• **Prompt**: For this exercise, output exactly and only the lines running from the one with "Solution: Predicted binding" through the final line of the data below, without pictures.

(Data in this exercise Opens)

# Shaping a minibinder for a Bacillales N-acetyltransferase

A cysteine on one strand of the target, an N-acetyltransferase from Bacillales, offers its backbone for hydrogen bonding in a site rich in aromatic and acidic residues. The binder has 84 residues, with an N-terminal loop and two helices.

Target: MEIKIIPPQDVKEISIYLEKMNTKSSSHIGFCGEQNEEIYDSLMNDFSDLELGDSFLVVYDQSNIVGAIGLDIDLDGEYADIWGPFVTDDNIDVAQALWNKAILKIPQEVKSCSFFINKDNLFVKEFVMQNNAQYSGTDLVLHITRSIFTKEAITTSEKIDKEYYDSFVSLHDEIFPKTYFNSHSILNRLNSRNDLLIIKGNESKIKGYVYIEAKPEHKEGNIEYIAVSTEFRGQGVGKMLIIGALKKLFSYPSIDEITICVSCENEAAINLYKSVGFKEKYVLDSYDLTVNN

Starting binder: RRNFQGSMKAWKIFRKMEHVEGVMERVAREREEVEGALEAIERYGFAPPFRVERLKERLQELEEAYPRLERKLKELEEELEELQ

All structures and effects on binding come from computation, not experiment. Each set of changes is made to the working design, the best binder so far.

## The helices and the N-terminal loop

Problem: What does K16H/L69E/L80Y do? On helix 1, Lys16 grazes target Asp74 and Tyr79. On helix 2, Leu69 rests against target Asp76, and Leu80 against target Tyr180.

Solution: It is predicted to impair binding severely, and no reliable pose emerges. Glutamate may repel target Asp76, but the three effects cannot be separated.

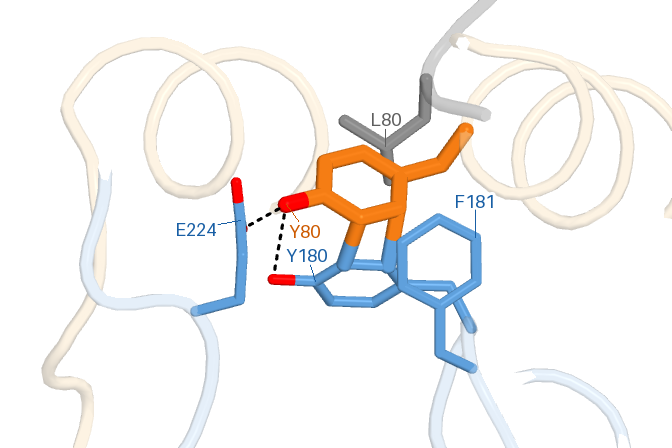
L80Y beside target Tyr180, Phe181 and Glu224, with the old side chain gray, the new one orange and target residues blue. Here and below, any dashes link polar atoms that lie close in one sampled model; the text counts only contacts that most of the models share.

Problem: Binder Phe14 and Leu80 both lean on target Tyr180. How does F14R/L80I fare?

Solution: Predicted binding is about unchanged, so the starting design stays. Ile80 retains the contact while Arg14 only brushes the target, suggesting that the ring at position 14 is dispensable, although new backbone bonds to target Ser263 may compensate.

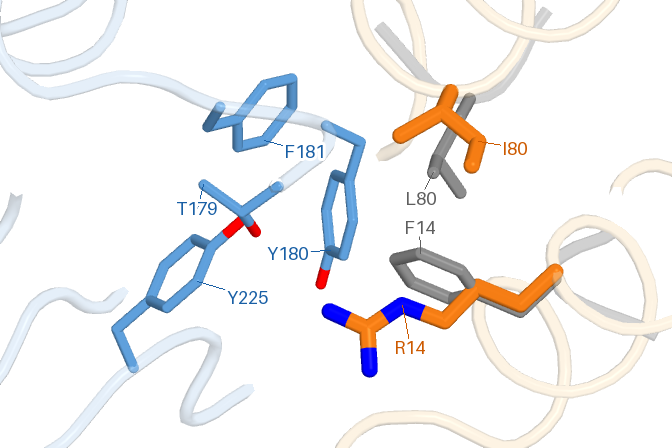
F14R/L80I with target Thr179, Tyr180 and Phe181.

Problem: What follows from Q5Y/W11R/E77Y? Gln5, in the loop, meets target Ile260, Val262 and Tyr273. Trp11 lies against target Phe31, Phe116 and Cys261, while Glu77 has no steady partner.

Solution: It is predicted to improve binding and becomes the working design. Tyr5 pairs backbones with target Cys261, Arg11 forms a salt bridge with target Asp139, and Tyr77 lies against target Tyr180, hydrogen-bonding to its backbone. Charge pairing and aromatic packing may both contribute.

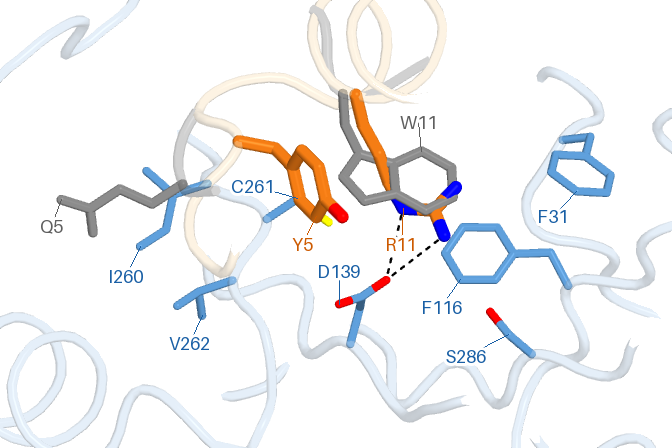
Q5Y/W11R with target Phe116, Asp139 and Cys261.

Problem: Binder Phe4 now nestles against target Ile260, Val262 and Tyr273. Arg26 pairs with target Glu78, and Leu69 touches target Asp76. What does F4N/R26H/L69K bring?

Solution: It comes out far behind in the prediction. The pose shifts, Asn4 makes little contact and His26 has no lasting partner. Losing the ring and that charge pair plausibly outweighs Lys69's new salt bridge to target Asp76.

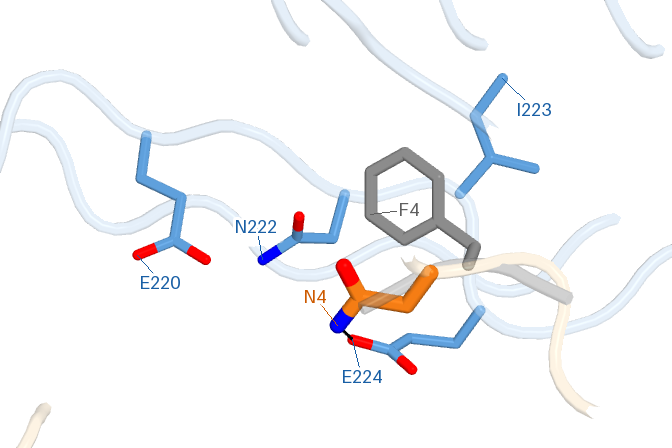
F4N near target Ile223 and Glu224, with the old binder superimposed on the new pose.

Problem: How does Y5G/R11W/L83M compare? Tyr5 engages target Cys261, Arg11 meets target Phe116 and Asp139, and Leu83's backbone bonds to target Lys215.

(Data in this exercise Closes)

• **Exercise answer**:
Solution: Predicted binding is about unchanged, so the starting design stays. Ile80 retains the contact while Arg14 only brushes the target, suggesting that the ring at position 14 is dispensable, although new backbone bonds to target Ser263 may compensate.

F14R/L80I with target Thr179, Tyr180 and Phe181.

Problem: What follows from Q5Y/W11R/E77Y? Gln5, in the loop, meets target Ile260, Val262 and Tyr273. Trp11 lies against target Phe31, Phe116 and Cys261, while Glu77 has no steady partner.

Solution: It is predicted to improve binding and becomes the working design. Tyr5 pairs backbones with target Cys261, Arg11 forms a salt bridge with target Asp139, and Tyr77 lies against target Tyr180, hydrogen-bonding to its backbone. Charge pairing and aromatic packing may both contribute.

Q5Y/W11R with target Phe116, Asp139 and Cys261.

Problem: Binder Phe4 now nestles against target Ile260, Val262 and Tyr273. Arg26 pairs with target Glu78, and Leu69 touches target Asp76. What does F4N/R26H/L69K bring?

Solution: It comes out far behind in the prediction. The pose shifts, Asn4 makes little contact and His26 has no lasting partner. Losing the ring and that charge pair plausibly outweighs Lys69's new salt bridge to target Asp76.

F4N near target Ile223 and Glu224, with the old binder superimposed on the new pose.

Problem: How does Y5G/R11W/L83M compare? Tyr5 engages target Cys261, Arg11 meets target Phe116 and Asp139, and Leu83's backbone bonds to target Lys215.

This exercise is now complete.